Researchers at the U.S. Department of Energy’s Ames Laboratory have designed and built an advanced device that uses small quantities of magnetocaloric materials to cool objects or inside enclosures level cooling. This marks an important step in creating technologies to replace 100-year-old gas compression refrigeration with solid-state devices that are up to 30% more energy efficient.
The device, dubbed CaloriSMART (Small Modular Advanced Research-scale Test-station) was designed to quickly evaluate materials in regenerators. The initial test subjected a sample of gadolinium to sequential magnetic fields, which caused the sample to alternate between heating up and cooling down.

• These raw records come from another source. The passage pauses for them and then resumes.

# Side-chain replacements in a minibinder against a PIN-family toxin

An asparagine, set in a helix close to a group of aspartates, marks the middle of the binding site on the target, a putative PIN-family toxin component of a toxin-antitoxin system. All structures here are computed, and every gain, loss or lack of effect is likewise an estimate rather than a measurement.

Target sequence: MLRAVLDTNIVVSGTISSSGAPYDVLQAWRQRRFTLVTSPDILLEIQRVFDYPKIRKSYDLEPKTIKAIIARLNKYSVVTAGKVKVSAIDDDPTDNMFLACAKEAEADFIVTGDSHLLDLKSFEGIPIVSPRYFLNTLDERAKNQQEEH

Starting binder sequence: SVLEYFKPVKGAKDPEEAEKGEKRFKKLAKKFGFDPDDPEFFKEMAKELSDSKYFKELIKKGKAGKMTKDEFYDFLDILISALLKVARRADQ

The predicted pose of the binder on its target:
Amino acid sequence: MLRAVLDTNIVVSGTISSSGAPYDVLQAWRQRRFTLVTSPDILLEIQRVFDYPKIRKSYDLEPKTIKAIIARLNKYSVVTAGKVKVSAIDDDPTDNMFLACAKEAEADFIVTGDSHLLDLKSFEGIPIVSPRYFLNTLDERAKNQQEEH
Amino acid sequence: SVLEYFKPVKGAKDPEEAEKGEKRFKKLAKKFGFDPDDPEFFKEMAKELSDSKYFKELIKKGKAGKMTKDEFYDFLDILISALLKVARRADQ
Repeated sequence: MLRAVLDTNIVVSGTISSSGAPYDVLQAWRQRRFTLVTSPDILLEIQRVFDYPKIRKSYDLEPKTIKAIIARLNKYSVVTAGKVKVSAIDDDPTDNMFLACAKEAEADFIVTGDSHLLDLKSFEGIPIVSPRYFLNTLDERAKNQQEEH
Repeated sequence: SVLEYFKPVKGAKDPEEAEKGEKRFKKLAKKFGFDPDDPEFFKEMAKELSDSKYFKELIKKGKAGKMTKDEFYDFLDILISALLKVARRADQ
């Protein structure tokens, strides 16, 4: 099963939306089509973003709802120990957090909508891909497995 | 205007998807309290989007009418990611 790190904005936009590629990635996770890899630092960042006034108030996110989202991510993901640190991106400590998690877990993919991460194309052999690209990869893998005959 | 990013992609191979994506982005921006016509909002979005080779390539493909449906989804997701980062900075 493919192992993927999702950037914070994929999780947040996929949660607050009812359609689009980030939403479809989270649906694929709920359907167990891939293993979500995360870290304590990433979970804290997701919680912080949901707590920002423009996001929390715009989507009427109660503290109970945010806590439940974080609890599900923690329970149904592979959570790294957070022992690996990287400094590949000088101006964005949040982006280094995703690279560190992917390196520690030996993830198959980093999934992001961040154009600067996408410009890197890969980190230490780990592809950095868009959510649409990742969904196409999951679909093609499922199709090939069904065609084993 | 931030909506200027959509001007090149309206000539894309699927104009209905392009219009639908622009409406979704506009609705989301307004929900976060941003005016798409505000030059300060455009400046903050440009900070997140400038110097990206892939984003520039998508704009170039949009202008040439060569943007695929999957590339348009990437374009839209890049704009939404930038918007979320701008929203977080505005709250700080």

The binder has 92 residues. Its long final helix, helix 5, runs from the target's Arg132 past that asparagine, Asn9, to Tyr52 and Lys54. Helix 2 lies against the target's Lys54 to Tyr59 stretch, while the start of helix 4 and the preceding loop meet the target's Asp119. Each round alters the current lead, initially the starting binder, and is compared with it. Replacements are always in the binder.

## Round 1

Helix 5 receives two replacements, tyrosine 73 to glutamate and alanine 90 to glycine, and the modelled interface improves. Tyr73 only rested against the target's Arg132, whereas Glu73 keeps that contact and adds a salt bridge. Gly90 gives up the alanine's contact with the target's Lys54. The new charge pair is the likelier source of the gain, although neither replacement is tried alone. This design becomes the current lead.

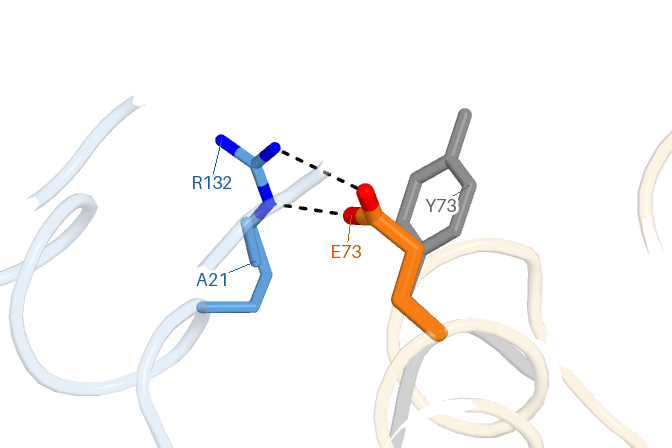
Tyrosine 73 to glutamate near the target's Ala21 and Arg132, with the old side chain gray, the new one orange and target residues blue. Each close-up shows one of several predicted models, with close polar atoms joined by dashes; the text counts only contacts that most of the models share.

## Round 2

Using precisely timed pumps to circulate water during heating and cooling cycles, the device could sustain about 10 W of cooling power, with just under a 30° F (15° C) gradient between the hot and cold ends of the sample.
A device that uses alternating magnetic fields could be a rough prototype of solid-state refrigerators.
Magnetic refrigeration at near-room temperatures has been explored for 20 years, but this is one of the devices actually resulting from those efforts. It took roughly five months to build the device. The manifold that holds the sample and circulates the fluid that was made using 3D printing. The device also features customized neodymium-iron-boron magnets that deliver a concentrated 1.4 Tesla magnetic field to the gadolinium and the precision in-line pump that circulates the fluid.
The team will now explore other materials besides gadolinium and determine if the device can be scaled up for commercial cooling. But the main reason it constructed the device was to accelerate design and development of caloric materials so they can be moved to manufacturing in five to seven years, rather than the 20 years it typically takes.
A 3D-printed manifold holds the gadolinium sample that is subjected to alternating magnetic fields to generate cooling in the new device. The manifold also circulated water, which acted a thermal transport to remove heat.
The team also plan is to upgrade the device to work with elastocaloric materials which reversibly heat up and cool down when subjected to cyclic tension or compression, and electrocaloric materials which do the same when subjected to changing electric fields. The device should even operate in a combined-field mode that lets a combination of techniques be used simultaneously to cool things.